-- EXERCISE DATA follows --

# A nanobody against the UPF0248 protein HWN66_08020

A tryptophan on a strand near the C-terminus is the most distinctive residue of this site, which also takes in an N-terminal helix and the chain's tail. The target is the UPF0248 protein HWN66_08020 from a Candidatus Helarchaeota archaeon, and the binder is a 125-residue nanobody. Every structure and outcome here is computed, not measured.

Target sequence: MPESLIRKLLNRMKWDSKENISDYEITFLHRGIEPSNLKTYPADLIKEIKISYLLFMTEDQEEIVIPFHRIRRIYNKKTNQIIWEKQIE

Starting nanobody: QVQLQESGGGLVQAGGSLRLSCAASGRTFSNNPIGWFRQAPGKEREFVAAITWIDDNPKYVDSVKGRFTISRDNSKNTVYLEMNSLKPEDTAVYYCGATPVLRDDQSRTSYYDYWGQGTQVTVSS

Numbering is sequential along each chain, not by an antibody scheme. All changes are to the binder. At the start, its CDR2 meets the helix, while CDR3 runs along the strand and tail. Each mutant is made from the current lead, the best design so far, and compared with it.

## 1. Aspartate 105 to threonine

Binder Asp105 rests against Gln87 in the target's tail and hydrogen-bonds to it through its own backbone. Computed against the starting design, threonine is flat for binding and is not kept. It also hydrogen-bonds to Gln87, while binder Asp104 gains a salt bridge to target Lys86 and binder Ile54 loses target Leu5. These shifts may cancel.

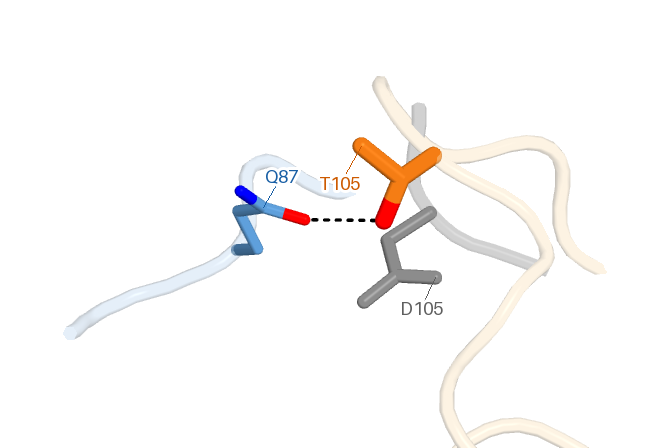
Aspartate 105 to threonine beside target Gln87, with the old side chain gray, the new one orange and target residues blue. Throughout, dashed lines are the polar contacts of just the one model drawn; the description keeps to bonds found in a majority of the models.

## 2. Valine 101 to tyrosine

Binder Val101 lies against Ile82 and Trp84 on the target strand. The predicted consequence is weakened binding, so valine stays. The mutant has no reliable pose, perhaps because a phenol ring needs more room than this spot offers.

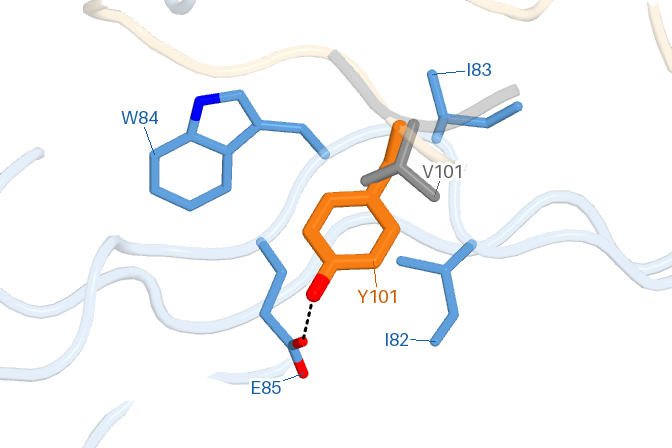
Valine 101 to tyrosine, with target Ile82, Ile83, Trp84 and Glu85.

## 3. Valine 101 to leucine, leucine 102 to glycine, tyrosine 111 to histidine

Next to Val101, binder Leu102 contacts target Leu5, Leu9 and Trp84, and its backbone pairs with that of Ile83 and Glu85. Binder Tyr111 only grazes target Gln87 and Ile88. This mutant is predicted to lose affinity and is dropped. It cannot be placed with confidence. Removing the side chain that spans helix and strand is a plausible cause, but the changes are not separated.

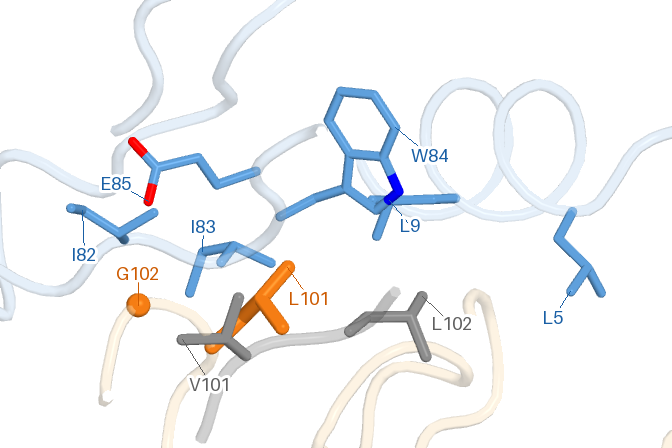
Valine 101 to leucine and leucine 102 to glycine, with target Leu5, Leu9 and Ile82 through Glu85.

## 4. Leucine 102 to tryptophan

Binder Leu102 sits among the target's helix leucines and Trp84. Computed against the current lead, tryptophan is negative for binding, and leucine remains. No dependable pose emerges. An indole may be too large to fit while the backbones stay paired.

-- EXERCISE DATA concluded --

If a line in the records holds the word "helix", count it, then give only the total.

FINISHED TASK —
4